■ **EXERCISE PROMPT**
Where a line of the data below has the string "kept", copy that line.

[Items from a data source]

··········

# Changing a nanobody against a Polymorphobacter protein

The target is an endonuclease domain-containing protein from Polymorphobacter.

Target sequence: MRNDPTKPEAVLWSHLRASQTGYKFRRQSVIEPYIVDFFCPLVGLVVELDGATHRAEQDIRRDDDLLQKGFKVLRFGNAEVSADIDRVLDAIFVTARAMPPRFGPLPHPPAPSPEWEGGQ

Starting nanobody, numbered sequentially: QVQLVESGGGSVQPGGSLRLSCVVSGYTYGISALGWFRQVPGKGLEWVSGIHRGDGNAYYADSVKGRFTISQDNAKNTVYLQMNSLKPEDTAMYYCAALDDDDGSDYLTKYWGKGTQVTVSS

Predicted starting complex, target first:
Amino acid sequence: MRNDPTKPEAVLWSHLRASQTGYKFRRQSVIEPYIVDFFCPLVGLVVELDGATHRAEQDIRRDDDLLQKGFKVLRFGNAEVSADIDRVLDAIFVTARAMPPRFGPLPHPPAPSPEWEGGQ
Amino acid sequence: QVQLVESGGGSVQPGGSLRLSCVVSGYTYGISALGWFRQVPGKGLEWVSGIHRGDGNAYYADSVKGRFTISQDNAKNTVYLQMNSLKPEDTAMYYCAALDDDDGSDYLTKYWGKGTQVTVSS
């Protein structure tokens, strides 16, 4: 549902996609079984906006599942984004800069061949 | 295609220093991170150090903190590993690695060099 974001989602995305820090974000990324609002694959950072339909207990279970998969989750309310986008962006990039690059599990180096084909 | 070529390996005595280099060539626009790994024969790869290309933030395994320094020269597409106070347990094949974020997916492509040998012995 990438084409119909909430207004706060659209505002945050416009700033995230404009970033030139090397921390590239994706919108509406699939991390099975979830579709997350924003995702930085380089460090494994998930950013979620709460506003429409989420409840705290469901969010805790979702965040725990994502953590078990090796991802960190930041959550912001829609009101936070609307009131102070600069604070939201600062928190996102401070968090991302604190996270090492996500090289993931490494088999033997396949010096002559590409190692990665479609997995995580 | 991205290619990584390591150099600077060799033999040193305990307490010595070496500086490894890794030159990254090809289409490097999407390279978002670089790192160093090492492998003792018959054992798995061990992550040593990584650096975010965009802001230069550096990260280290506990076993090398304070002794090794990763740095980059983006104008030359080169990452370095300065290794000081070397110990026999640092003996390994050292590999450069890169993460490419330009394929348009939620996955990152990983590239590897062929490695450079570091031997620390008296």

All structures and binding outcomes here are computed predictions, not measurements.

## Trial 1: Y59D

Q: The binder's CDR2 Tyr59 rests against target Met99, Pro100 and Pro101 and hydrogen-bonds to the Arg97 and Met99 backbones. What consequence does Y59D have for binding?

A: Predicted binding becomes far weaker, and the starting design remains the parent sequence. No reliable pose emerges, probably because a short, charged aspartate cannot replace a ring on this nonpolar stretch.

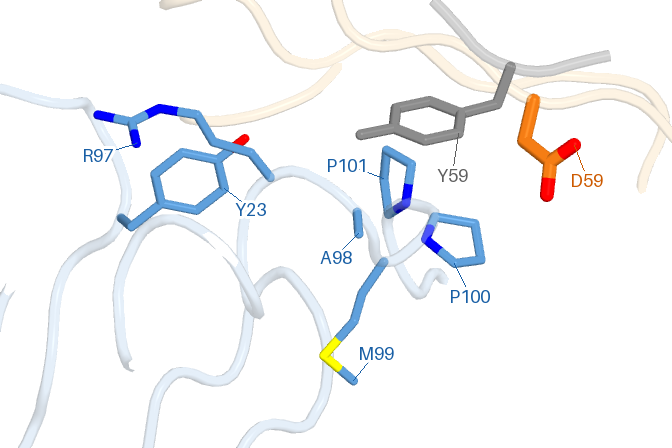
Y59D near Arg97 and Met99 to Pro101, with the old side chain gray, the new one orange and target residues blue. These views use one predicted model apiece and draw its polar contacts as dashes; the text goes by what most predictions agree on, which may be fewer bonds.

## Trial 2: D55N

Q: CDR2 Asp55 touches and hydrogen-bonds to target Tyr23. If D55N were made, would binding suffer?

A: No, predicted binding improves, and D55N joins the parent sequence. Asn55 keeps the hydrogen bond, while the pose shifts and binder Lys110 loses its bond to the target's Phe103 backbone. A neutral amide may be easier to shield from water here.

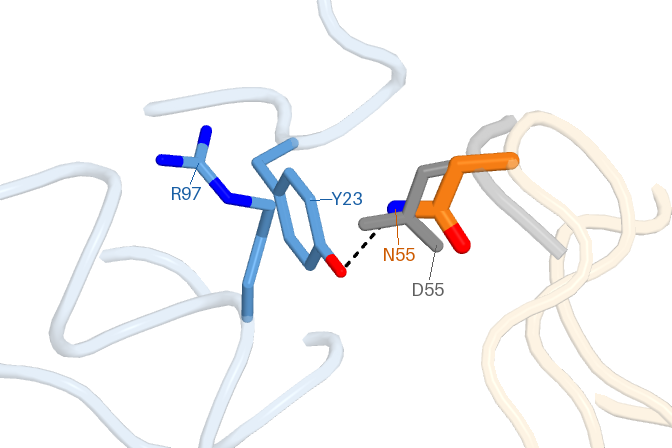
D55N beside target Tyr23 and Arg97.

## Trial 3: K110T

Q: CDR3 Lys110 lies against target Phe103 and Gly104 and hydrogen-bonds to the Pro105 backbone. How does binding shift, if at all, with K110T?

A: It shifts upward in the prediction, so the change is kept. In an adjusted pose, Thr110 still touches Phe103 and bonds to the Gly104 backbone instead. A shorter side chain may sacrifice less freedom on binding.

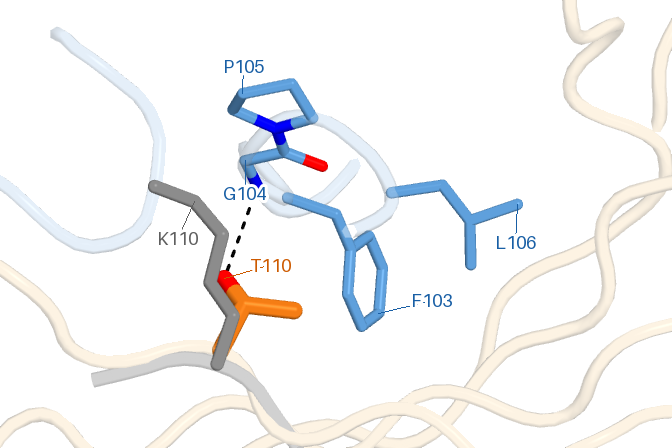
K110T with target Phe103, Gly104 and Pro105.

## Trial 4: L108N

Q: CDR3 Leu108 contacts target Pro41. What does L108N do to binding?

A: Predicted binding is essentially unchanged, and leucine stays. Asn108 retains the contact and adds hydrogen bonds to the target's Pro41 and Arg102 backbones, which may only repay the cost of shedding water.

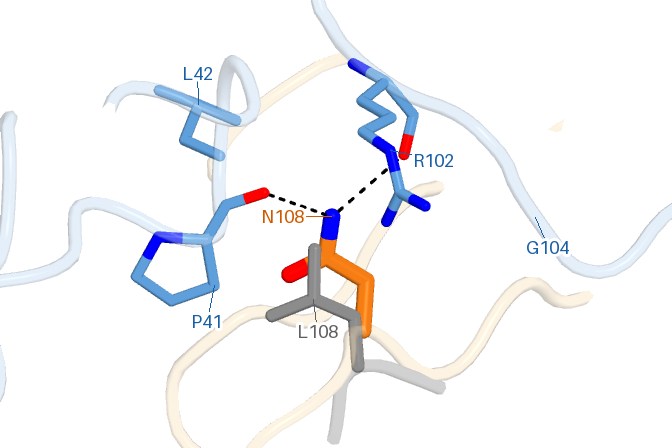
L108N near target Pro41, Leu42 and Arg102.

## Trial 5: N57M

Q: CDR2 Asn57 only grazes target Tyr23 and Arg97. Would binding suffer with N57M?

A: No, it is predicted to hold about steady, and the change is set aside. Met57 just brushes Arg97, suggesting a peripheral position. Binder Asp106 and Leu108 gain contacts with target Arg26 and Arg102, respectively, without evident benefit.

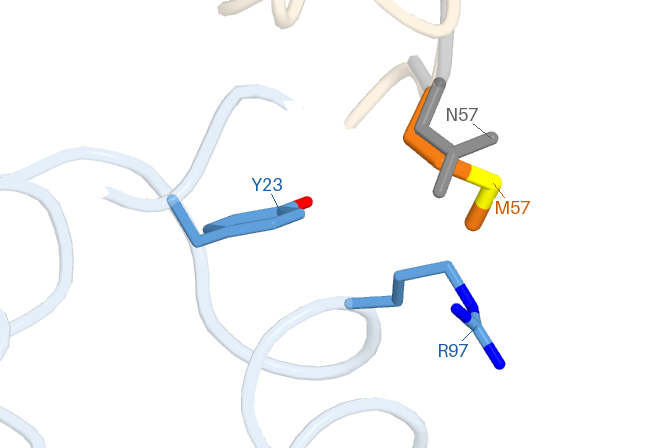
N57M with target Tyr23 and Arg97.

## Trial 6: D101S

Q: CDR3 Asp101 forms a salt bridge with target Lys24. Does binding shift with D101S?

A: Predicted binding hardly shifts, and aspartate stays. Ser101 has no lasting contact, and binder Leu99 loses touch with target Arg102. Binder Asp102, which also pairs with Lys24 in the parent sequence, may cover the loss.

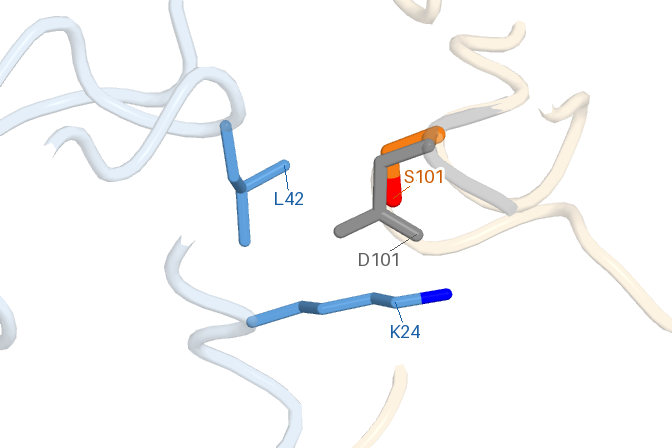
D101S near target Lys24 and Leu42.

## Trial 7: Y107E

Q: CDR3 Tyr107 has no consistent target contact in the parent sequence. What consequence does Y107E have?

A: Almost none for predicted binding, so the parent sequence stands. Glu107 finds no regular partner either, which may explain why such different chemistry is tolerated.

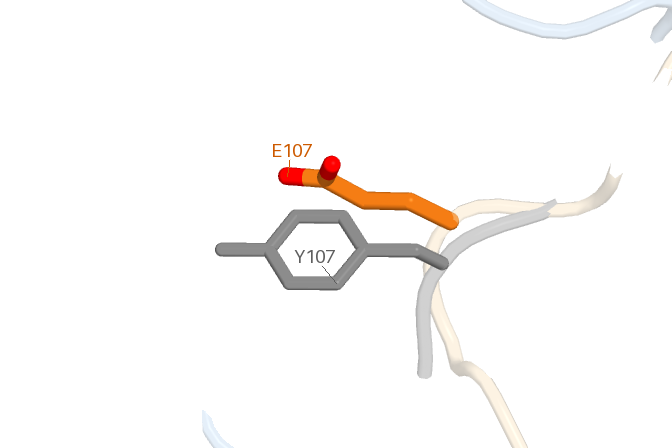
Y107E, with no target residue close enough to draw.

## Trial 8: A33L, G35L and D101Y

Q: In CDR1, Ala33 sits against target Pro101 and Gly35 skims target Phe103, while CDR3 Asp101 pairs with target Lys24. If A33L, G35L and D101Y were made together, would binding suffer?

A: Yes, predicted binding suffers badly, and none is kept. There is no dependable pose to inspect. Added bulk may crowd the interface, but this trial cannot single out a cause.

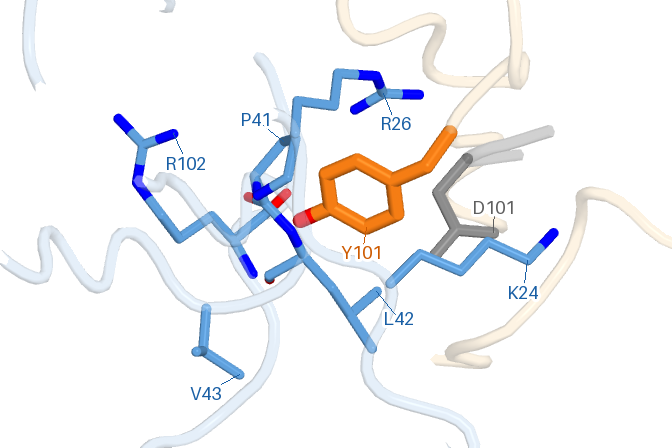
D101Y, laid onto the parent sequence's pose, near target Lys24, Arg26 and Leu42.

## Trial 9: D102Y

··········

■ **FINAL ANSWER**
A: It shifts upward in the prediction, so the change is kept. In an adjusted pose, Thr110 still touches Phe103 and bonds to the Gly104 backbone instead. A shorter side chain may sacrifice less freedom on binding.
A: Yes, predicted binding suffers badly, and none is kept. There is no dependable pose to inspect. Added bulk may crowd the interface, but this trial cannot single out a cause.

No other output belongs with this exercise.